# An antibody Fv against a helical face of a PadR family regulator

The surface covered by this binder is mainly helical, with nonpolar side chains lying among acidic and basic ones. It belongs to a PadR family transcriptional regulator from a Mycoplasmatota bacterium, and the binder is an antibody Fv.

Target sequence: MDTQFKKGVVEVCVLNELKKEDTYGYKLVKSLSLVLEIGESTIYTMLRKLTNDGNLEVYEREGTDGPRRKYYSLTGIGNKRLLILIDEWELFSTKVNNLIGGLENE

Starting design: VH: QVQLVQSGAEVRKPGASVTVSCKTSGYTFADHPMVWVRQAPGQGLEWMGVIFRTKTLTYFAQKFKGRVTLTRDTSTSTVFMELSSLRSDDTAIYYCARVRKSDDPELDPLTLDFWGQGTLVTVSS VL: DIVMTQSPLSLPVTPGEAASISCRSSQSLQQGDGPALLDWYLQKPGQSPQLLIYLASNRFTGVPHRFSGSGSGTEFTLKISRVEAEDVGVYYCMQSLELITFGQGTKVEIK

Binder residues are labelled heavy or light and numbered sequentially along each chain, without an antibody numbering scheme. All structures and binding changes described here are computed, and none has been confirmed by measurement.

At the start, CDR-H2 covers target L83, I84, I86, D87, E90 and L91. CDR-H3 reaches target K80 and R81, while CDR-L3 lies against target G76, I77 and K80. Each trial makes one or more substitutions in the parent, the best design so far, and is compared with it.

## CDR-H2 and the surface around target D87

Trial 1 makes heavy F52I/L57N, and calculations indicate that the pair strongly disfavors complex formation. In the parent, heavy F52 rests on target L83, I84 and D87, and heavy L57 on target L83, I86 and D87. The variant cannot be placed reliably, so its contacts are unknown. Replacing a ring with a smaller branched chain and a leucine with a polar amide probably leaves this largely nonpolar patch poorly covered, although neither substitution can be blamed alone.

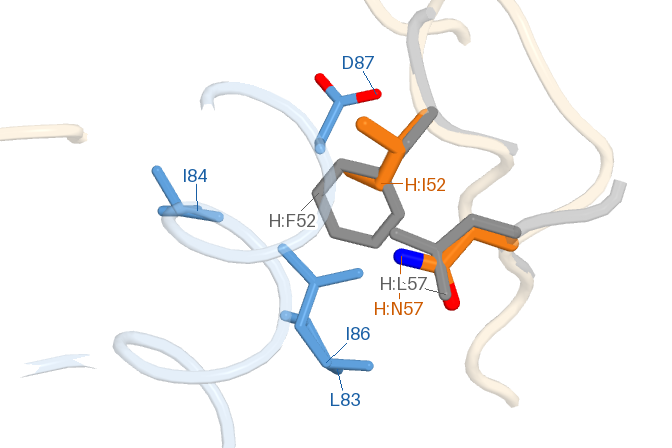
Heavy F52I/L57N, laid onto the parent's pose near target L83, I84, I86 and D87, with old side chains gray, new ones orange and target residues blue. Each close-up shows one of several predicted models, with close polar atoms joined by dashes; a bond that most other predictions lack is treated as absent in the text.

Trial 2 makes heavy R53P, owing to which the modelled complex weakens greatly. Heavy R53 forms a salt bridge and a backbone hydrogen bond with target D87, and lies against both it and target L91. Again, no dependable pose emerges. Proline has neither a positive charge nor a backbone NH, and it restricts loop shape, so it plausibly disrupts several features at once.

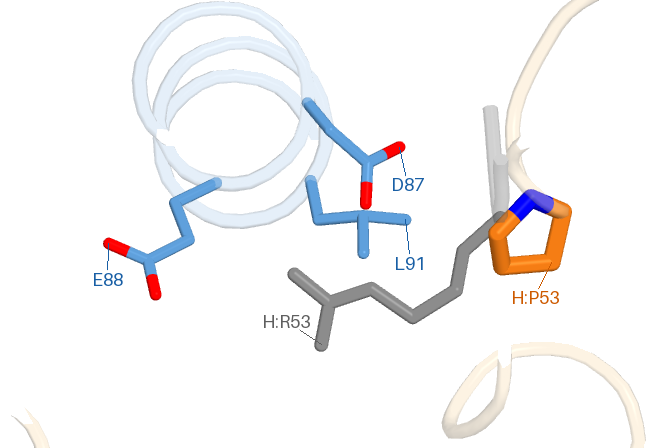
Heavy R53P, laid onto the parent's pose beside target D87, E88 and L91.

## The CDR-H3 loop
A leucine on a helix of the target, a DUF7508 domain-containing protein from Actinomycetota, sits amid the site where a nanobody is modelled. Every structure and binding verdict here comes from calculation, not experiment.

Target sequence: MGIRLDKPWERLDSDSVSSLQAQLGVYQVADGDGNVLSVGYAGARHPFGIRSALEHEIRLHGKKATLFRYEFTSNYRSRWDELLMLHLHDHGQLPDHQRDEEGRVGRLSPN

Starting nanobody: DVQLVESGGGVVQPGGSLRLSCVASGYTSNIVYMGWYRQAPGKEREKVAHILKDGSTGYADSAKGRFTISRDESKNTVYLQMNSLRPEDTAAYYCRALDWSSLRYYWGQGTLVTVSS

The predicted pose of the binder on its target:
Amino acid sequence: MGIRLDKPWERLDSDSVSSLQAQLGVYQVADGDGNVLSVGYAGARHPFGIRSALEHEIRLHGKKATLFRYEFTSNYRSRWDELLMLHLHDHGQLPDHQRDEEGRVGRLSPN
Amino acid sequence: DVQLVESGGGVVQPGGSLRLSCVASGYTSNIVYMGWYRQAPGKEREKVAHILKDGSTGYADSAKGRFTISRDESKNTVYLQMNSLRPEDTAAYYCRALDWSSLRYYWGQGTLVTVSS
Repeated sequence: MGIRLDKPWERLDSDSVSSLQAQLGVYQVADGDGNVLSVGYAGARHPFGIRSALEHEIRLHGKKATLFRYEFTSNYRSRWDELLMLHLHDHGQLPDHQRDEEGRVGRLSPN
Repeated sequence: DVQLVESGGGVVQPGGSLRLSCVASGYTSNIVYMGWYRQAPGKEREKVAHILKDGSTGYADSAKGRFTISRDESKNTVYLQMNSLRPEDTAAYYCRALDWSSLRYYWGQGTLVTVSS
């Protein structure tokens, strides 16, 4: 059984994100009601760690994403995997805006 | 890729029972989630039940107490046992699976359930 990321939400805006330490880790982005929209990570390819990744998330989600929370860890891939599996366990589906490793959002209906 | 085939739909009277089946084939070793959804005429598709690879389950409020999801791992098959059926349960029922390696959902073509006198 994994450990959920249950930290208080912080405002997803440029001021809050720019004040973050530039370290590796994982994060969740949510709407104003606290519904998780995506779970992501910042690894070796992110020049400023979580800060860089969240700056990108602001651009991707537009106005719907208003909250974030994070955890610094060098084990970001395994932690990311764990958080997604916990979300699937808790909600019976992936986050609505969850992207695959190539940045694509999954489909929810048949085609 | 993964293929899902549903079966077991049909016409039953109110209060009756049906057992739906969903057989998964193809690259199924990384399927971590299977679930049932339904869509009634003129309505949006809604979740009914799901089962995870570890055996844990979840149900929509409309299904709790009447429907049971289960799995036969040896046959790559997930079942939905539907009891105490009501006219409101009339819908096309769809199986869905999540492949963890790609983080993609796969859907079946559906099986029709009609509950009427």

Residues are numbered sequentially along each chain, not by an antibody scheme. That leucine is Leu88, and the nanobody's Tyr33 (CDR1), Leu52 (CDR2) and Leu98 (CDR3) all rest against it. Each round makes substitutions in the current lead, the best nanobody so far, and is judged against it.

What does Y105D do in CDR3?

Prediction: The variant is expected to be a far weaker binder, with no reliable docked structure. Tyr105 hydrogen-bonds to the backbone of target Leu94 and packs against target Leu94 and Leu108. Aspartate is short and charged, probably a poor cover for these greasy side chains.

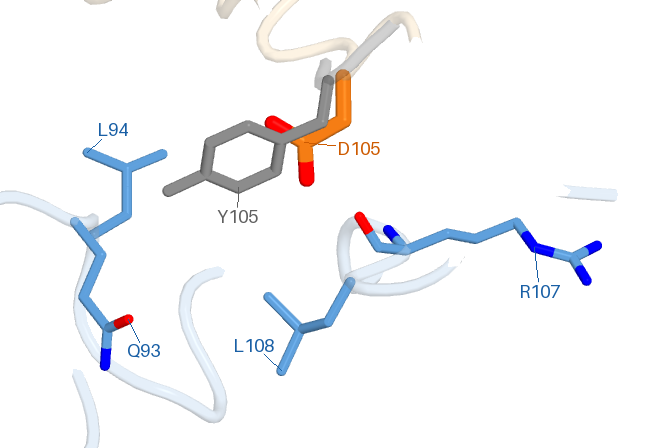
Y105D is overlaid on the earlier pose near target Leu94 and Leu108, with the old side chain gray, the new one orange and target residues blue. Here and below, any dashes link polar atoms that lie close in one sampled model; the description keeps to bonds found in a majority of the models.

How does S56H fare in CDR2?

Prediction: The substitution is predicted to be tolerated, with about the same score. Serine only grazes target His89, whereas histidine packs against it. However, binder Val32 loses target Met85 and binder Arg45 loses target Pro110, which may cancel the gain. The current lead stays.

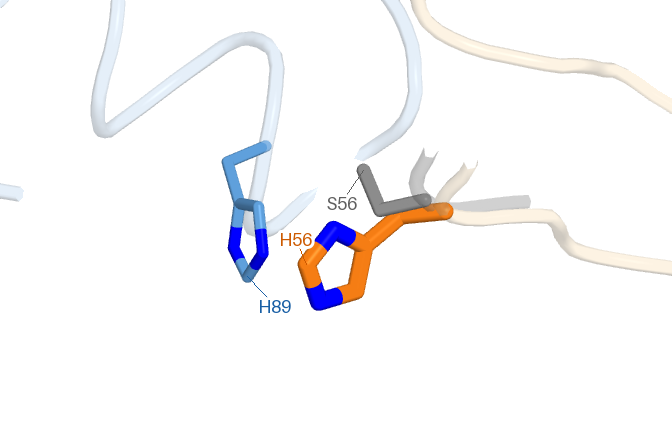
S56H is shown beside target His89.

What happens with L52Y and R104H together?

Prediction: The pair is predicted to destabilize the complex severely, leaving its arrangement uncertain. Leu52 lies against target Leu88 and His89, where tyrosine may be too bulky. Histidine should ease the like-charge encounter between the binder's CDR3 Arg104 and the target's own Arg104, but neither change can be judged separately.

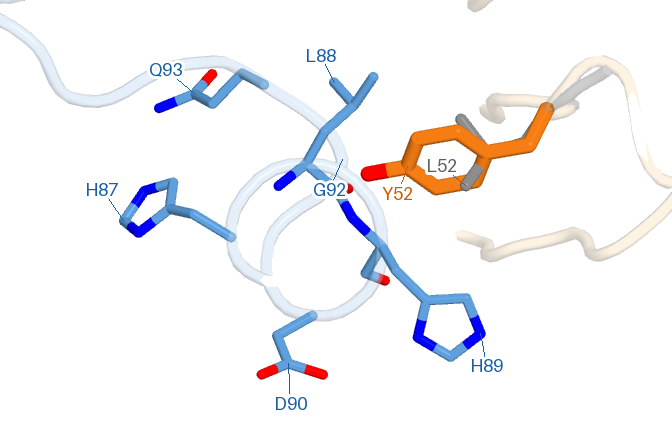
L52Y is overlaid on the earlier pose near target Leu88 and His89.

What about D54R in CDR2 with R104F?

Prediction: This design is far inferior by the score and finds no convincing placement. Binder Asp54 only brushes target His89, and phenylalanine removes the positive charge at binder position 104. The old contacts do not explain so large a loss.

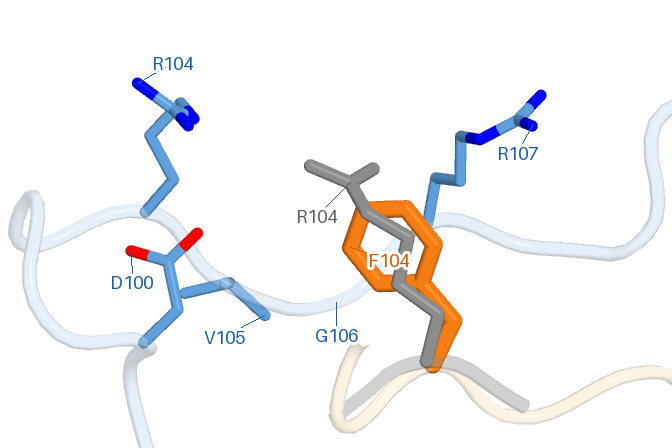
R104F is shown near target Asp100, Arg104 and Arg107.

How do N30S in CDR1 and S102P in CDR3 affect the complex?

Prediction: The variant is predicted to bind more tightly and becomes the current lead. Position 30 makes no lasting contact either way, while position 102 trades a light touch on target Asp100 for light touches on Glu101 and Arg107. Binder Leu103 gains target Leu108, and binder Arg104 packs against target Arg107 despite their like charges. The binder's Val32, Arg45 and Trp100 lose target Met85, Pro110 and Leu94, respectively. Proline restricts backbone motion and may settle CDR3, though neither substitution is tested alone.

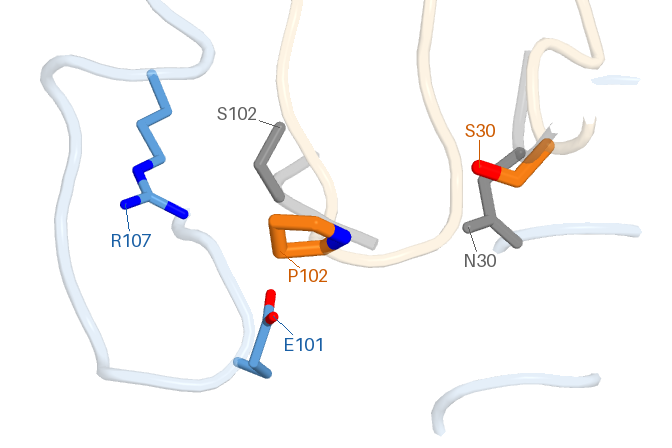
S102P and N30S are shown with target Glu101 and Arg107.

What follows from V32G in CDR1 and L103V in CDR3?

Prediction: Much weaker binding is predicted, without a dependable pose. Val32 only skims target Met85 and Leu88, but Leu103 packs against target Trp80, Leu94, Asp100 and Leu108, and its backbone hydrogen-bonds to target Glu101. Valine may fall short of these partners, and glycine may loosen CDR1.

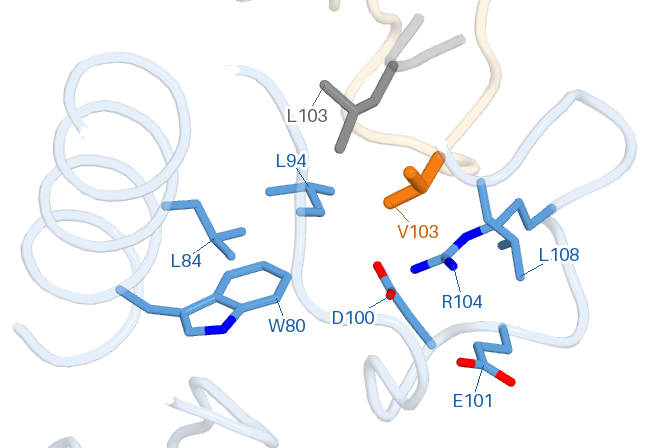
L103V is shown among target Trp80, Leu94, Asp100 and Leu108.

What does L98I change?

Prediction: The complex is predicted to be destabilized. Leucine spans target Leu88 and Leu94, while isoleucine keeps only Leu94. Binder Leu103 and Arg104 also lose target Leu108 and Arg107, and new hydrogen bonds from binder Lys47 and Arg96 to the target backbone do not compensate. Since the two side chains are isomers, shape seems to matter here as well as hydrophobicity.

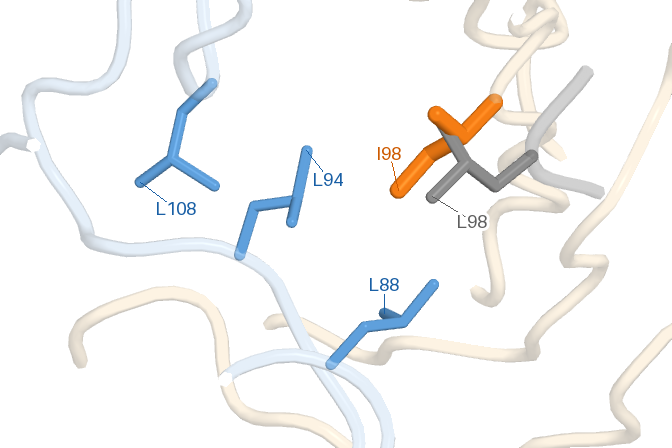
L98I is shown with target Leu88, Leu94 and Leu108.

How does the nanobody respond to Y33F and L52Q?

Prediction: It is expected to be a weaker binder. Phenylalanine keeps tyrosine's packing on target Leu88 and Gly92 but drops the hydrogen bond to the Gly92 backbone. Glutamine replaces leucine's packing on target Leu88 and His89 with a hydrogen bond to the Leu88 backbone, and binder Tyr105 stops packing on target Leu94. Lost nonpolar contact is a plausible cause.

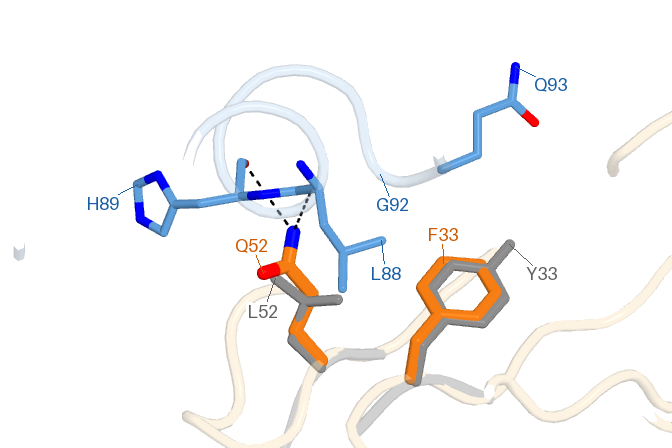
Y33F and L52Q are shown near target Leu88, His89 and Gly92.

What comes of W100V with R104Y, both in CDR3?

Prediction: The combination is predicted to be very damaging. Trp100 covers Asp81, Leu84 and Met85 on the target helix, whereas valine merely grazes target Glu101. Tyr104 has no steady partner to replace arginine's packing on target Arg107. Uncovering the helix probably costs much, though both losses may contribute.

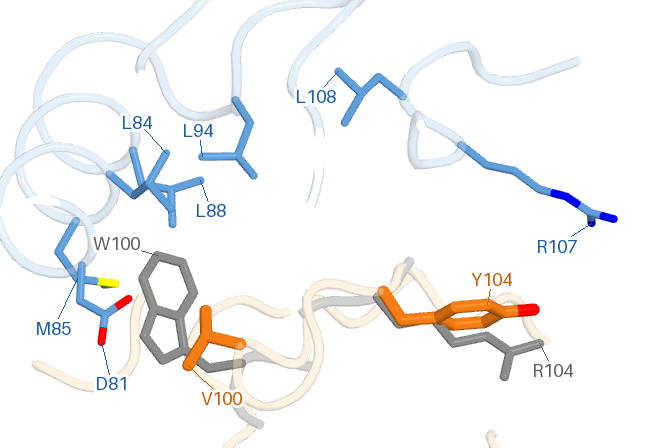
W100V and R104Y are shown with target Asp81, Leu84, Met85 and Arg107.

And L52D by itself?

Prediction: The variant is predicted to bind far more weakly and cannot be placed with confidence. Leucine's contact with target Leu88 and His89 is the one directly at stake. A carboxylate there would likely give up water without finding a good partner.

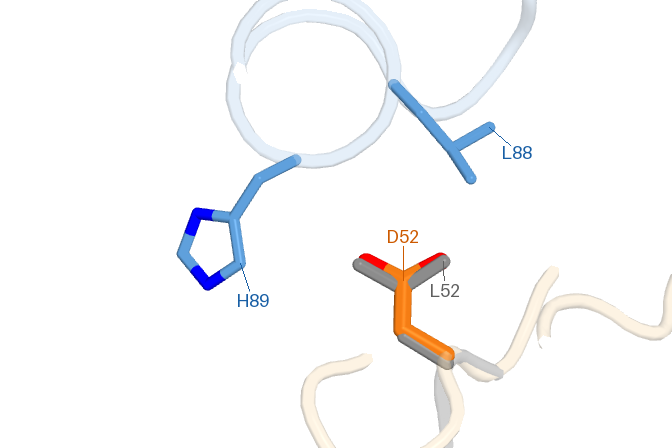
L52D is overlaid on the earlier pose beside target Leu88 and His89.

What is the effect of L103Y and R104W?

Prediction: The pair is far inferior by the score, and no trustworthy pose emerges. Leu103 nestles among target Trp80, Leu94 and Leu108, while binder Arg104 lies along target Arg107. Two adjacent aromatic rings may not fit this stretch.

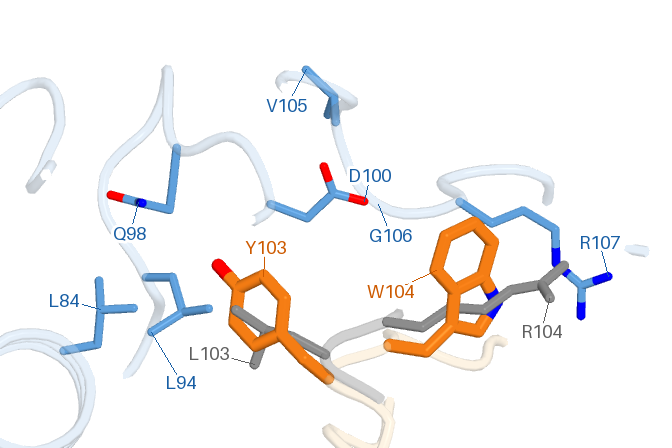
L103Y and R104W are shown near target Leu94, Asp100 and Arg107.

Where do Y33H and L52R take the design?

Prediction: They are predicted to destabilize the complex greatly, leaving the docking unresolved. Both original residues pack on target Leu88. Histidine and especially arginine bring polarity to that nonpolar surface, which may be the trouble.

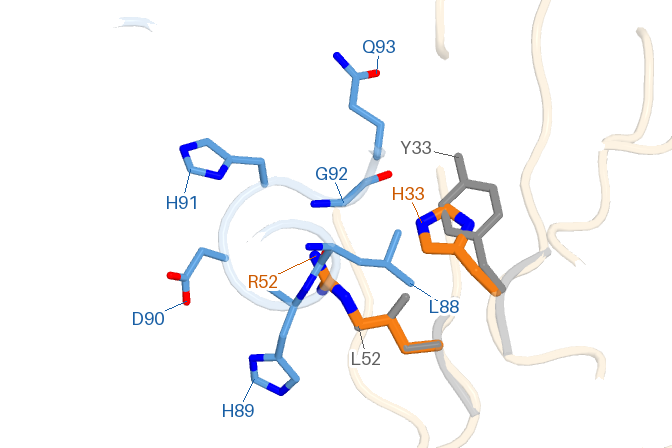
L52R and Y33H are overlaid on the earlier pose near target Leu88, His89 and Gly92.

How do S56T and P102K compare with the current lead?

▸ **What to work on**:
Only the lines above from the one containing "Prediction: This design" through the one containing "What follows from" should be returned, verbatim and inclusive, with pictures excluded.

▸ **Exercise result**:
Prediction: This design is far inferior by the score and finds no convincing placement. Binder Asp54 only brushes target His89, and phenylalanine removes the positive charge at binder position 104. The old contacts do not explain so large a loss.

R104F is shown near target Asp100, Arg104 and Arg107.

How do N30S in CDR1 and S102P in CDR3 affect the complex?

Prediction: The variant is predicted to bind more tightly and becomes the current lead. Position 30 makes no lasting contact either way, while position 102 trades a light touch on target Asp100 for light touches on Glu101 and Arg107. Binder Leu103 gains target Leu108, and binder Arg104 packs against target Arg107 despite their like charges. The binder's Val32, Arg45 and Trp100 lose target Met85, Pro110 and Leu94, respectively. Proline restricts backbone motion and may settle CDR3, though neither substitution is tested alone.

S102P and N30S are shown with target Glu101 and Arg107.

What follows from V32G in CDR1 and L103V in CDR3?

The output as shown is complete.